Source data:
== Segment start ==

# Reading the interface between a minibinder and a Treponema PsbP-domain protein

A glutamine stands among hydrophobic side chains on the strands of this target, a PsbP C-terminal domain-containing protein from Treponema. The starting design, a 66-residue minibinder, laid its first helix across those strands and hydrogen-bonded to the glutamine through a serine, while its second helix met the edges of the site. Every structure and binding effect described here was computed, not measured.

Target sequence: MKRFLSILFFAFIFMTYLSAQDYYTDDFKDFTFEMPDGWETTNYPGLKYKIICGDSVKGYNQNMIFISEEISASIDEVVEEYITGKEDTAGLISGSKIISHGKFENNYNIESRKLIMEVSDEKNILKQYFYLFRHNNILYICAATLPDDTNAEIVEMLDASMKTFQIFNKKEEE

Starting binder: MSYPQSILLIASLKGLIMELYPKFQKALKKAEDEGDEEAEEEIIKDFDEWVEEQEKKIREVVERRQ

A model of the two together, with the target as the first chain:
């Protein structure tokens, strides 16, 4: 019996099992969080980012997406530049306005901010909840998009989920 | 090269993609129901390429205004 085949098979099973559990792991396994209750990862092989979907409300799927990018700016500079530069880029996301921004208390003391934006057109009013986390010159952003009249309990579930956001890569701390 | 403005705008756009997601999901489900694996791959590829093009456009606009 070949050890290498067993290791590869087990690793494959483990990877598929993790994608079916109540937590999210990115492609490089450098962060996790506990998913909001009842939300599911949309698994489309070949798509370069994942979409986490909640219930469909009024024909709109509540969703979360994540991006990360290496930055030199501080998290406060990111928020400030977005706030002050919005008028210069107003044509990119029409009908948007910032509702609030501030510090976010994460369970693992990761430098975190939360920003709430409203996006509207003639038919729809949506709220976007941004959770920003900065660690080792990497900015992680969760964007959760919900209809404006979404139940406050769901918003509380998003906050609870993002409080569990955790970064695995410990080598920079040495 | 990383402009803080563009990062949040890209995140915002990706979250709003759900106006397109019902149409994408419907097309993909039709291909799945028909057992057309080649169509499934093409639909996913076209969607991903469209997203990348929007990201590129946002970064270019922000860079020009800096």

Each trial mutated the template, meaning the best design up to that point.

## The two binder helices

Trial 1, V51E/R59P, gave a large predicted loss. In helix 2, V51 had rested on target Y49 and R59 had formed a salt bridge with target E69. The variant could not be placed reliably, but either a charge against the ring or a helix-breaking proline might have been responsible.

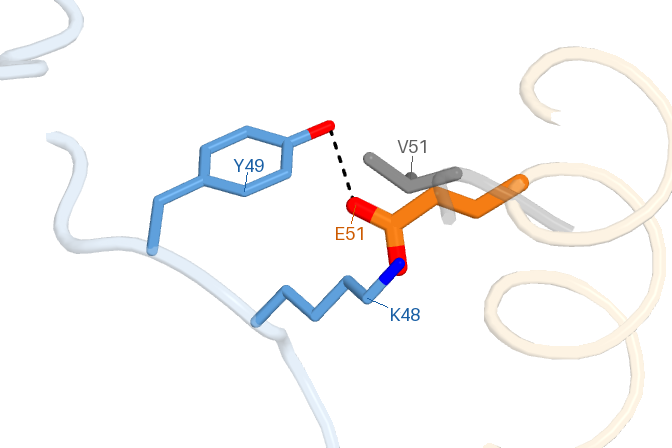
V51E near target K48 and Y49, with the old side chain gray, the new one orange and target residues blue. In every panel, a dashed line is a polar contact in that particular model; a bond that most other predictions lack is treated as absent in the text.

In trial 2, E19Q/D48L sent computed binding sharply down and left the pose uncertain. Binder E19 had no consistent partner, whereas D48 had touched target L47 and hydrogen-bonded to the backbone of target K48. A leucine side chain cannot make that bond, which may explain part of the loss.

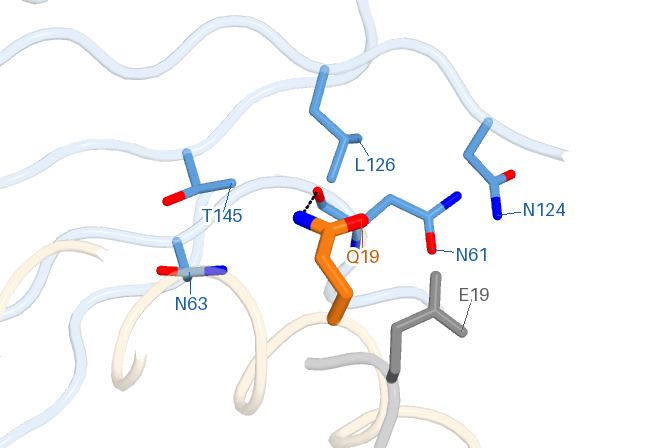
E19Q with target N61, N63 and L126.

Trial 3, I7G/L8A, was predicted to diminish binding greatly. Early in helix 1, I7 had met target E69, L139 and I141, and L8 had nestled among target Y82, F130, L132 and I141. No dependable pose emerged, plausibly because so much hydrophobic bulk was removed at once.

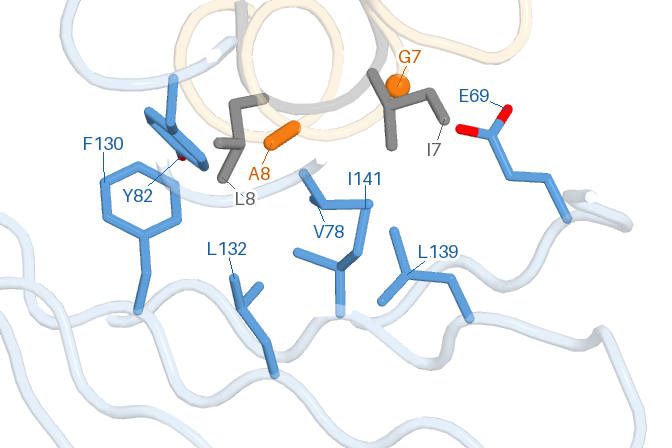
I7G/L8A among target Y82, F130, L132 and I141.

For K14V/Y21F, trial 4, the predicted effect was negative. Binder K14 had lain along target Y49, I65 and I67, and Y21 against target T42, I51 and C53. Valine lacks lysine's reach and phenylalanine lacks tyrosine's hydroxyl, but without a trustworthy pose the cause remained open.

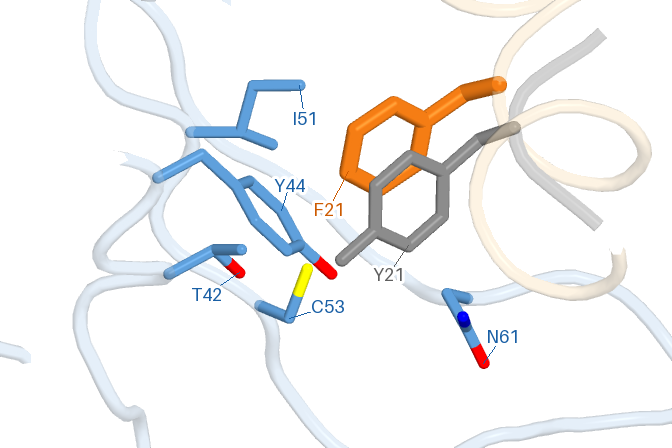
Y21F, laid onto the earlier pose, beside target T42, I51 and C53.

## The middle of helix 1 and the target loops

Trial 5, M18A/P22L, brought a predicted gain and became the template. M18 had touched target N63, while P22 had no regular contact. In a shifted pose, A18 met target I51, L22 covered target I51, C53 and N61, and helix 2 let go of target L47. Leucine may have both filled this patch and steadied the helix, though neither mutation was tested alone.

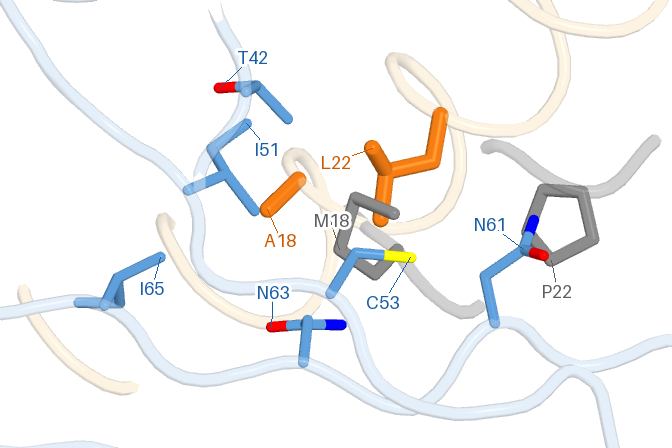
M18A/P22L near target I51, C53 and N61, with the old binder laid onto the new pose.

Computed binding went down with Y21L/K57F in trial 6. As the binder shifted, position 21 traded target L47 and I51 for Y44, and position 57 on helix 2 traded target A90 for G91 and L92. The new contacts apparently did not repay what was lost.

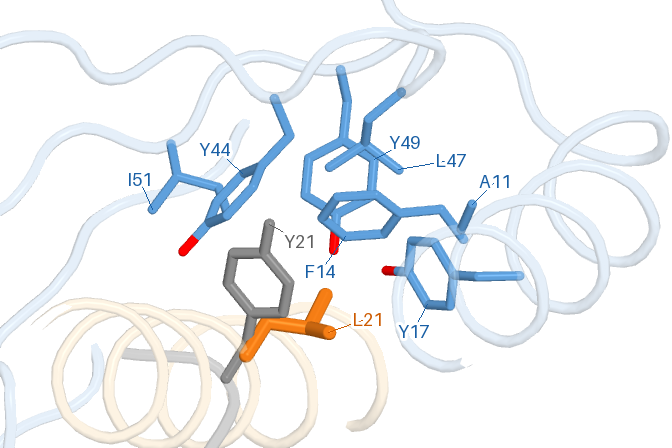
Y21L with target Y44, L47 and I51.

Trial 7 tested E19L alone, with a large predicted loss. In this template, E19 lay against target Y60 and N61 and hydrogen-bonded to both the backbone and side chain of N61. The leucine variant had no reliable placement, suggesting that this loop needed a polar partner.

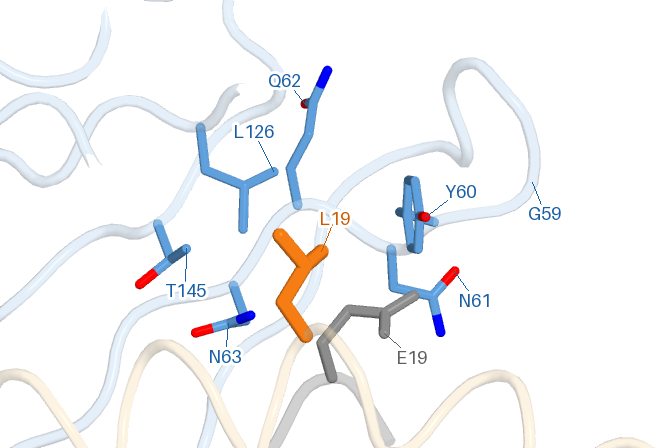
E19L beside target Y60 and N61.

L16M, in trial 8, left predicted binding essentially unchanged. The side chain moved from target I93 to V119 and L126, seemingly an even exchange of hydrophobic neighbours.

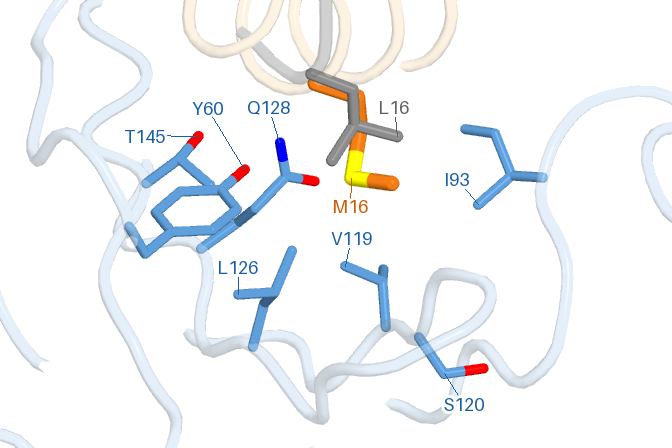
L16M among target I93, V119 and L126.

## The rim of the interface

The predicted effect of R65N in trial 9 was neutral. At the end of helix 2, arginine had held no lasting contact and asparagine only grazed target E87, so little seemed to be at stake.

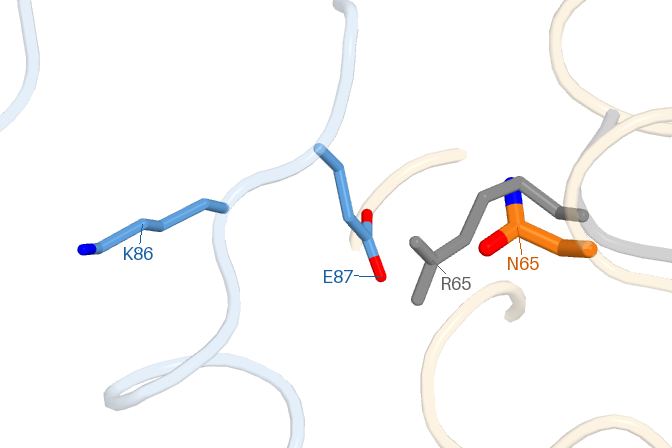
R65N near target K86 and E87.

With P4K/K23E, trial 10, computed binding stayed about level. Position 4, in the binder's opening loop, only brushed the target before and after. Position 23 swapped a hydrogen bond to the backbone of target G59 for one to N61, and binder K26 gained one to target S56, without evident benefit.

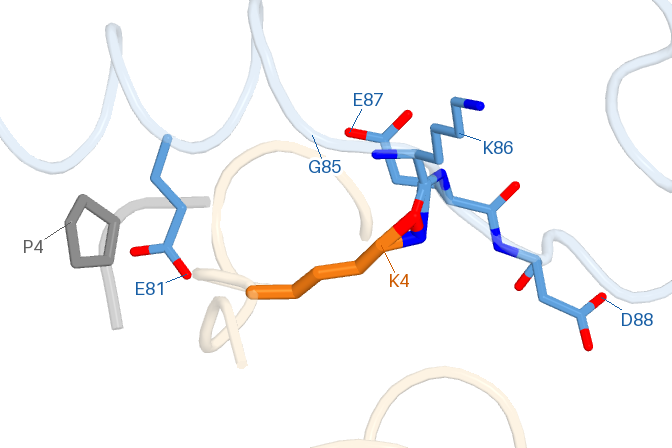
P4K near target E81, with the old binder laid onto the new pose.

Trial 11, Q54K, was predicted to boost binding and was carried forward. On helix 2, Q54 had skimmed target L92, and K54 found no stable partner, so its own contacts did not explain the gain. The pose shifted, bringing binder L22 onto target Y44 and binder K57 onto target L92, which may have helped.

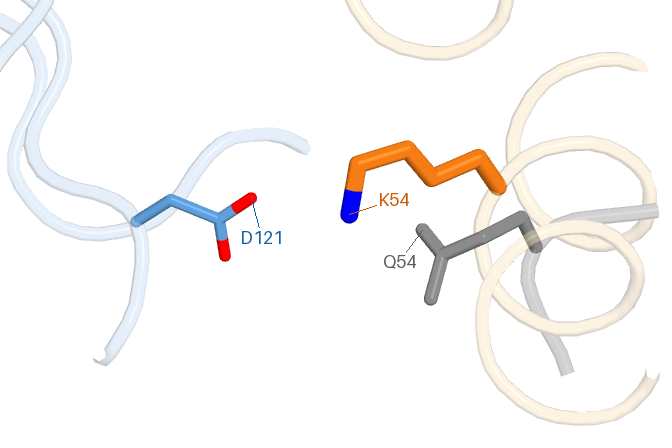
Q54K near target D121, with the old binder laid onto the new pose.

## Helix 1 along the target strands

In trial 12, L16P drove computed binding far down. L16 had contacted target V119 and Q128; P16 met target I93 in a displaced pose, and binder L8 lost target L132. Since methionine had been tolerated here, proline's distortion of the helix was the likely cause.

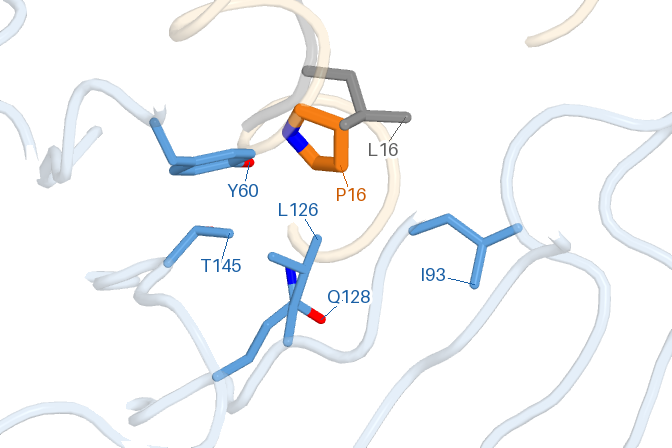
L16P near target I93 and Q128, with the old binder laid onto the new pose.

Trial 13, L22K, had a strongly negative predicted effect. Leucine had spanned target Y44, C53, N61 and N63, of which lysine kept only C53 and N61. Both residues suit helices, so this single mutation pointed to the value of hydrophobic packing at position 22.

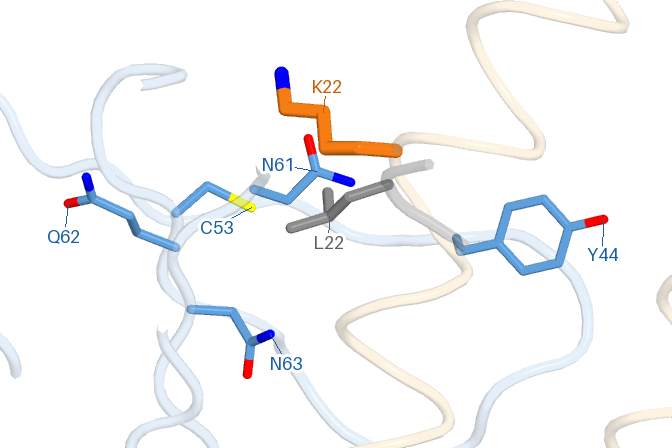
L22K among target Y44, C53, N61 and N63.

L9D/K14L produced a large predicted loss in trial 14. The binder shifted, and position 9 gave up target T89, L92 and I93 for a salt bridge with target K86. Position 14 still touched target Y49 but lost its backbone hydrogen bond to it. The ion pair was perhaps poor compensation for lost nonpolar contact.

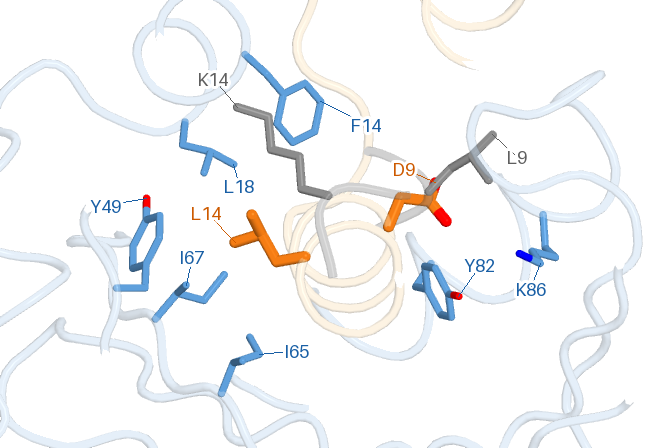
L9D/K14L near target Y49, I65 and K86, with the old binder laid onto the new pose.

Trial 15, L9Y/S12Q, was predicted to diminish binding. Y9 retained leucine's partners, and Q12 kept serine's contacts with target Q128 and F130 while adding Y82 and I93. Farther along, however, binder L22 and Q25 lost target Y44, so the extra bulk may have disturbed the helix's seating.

== Segment end ==

* REQUIREMENT
With pictures excluded, reproduce exactly the lines above from the one containing "Q54K near target" down to the one containing "L16P near target", those two included.

* RESPONSE AREA
Q54K near target D121, with the old binder laid onto the new pose.

## Helix 1 along the target strands

In trial 12, L16P drove computed binding far down. L16 had contacted target V119 and Q128; P16 met target I93 in a displaced pose, and binder L8 lost target L132. Since methionine had been tolerated here, proline's distortion of the helix was the likely cause.

L16P near target I93 and Q128, with the old binder laid onto the new pose.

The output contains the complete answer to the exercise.